Francisco Faà di Bruno nace en Alessandria (Piamonte, Italia) el 25 de marzo de 1825, duodécimo y último hijo del marqués Luis Faà di Bruno y de Carolina Sappa. Su familia, de antiquísima nobleza, vive cerca de la granja natal de Don Bosco, pero ambas familias, de condiciones sociales tan alejadas, no mantienen ninguna relación. La devoción, las artes y la concordia caracterizan el hogar familiar, donde reina la felicidad. Desde muy jóvenes, los niños participan en el reparto de limosnas a los pobres. De Francisco, de salud frágil, se encarga su abuelo paterno, por lo que pasa su primera infancia en el castillo de los Bruno, ya que le conviene la vida al aire libre. En 1834 muere su madre, de enfermedad y de agotamiento. Poco antes había confesado a su esposo: «Ser bueno no es tan difícil: basta amar para hacer el bien». Poco después, Francisco pierde también a su abuelo.
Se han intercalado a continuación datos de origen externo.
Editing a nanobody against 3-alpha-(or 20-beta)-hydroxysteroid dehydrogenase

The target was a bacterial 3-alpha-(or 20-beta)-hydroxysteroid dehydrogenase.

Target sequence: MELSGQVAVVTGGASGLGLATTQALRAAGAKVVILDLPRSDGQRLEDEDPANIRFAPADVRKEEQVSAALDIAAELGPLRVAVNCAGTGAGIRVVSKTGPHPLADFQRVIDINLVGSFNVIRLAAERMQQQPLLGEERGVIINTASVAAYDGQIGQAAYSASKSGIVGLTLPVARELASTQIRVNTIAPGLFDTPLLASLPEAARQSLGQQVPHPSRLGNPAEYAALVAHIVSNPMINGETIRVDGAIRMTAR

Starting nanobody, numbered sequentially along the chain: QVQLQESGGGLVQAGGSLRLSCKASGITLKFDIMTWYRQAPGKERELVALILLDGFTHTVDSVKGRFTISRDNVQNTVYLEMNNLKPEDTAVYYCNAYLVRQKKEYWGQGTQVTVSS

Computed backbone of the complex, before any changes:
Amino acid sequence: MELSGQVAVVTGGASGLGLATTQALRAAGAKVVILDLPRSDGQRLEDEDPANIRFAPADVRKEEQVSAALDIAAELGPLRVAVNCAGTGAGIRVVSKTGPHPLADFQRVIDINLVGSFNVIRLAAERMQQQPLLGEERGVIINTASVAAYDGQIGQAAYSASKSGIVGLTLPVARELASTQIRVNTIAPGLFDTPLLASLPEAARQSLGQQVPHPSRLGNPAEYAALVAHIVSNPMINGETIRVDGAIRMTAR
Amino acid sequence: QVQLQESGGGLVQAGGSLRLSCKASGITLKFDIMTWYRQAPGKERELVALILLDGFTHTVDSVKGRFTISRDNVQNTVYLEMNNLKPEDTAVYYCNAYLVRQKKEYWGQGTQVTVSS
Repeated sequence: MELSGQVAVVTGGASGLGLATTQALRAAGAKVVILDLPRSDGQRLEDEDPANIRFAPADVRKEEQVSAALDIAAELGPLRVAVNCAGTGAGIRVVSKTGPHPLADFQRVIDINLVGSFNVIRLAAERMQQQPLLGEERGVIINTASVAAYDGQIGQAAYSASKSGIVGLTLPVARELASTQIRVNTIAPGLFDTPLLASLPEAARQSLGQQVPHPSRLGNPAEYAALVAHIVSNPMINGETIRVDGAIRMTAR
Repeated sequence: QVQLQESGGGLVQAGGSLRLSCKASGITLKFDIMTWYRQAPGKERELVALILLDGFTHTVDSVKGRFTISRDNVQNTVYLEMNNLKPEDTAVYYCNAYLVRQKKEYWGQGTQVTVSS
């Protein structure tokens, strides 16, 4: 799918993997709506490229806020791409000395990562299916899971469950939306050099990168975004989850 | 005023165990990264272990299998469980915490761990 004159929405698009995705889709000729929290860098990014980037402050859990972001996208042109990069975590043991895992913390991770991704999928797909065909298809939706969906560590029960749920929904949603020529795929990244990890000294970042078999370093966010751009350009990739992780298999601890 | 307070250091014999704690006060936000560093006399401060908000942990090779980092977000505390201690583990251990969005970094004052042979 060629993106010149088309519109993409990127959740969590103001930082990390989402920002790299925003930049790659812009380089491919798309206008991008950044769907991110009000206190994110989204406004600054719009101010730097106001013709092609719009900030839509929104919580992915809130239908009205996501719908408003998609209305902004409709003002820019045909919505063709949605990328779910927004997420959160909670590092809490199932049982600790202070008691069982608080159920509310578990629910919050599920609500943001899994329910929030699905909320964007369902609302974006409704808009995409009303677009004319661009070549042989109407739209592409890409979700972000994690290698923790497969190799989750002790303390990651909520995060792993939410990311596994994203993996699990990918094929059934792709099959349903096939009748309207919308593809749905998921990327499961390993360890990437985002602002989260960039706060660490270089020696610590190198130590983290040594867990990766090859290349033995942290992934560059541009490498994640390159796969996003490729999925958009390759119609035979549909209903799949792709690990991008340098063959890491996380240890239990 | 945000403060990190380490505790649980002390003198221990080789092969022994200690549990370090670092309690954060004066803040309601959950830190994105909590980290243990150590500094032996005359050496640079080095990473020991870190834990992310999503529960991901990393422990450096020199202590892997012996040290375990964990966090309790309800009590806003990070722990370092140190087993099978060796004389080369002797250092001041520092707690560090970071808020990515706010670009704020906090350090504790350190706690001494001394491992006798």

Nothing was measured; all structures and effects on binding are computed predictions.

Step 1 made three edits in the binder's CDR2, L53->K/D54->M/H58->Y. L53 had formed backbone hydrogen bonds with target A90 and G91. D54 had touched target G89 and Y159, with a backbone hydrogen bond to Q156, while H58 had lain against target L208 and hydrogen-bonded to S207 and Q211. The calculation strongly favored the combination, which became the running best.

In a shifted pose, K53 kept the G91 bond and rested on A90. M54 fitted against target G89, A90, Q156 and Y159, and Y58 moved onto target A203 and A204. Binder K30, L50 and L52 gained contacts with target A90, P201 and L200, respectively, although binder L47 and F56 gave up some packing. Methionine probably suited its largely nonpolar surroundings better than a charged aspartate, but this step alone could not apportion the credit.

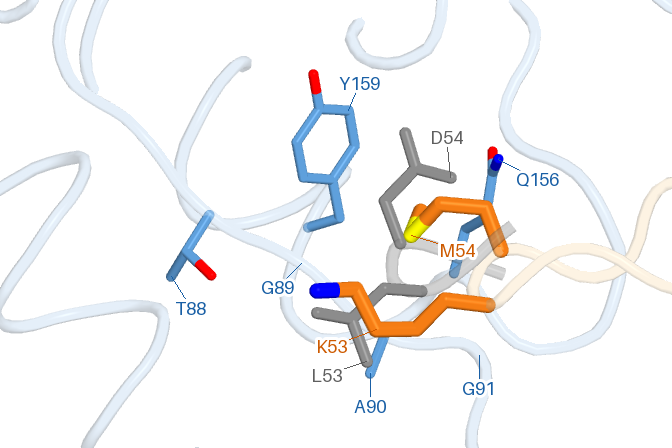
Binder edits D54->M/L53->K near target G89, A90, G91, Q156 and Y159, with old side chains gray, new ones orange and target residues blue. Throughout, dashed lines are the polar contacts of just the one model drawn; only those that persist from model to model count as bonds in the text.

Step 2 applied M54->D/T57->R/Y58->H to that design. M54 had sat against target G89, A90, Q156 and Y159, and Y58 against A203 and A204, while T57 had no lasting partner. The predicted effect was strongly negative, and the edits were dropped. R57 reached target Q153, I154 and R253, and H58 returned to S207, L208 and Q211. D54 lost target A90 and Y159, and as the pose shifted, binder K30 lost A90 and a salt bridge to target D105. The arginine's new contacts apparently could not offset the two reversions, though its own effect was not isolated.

En junio de 1840, a la edad de quince años y tras terminar su plan de estudios en clásicas, Francisco duda entre la vida religiosa o la carrera militar. En el seno de la familia ya tiene cuatro ejemplos de vidas consagradas a Dios: sus hermanos Carlo Maria, frailes de las Escuelas Pías, y Giuseppe, palotino, además de sus dos hermanas, Enrica, visitandina, y Camilla, dama del Sagrado Corazón. Así pues, elige la carrera militar, pensando que podría abandonarla en el caso de querer consagrase a Dios. En la Academia Militar de Turín se distingue por su disciplina y su éxito en los estudios. En agosto de 1846 es nombrado teniente del Cuerpo Real del Estado Mayor General. En aquella época son muchos los que participan en la insurrección nacional contra la ocupación austríaca. En 1848, durante la primera guerra de independencia, Francisco está junto a Carlos Alberto (rey de Piamonte-Cerdeña), en una compañía mandada por el duque Víctor Manuel, de quien llega a ser ayudante de campo. Cuando su división está a punto de recibir el bautismo de fuego, Francisco escribe a su hermana Maria Luigia, exhortándola a rezar también por sus compañeros de armas. Teme que «en un momento tan crucial, mueran sin purificación ni consuelo del alma, a causa de esa continua negligencia de las cosas divinas con las que se revistieron en tiempo de paz y de las que no pueden desprenderse en tiempo de guerra». Él, que se esfuerza por vivir constantemente en estado de gracia (sin pecado grave), se preocupa por quienes no piensan en ello. Después de las derrotas de Custoza y de Novara, donde ha visto caer a la flor de la juventud, se preocupa especialmente por el destino final de muchos de sus compañeros y amigos.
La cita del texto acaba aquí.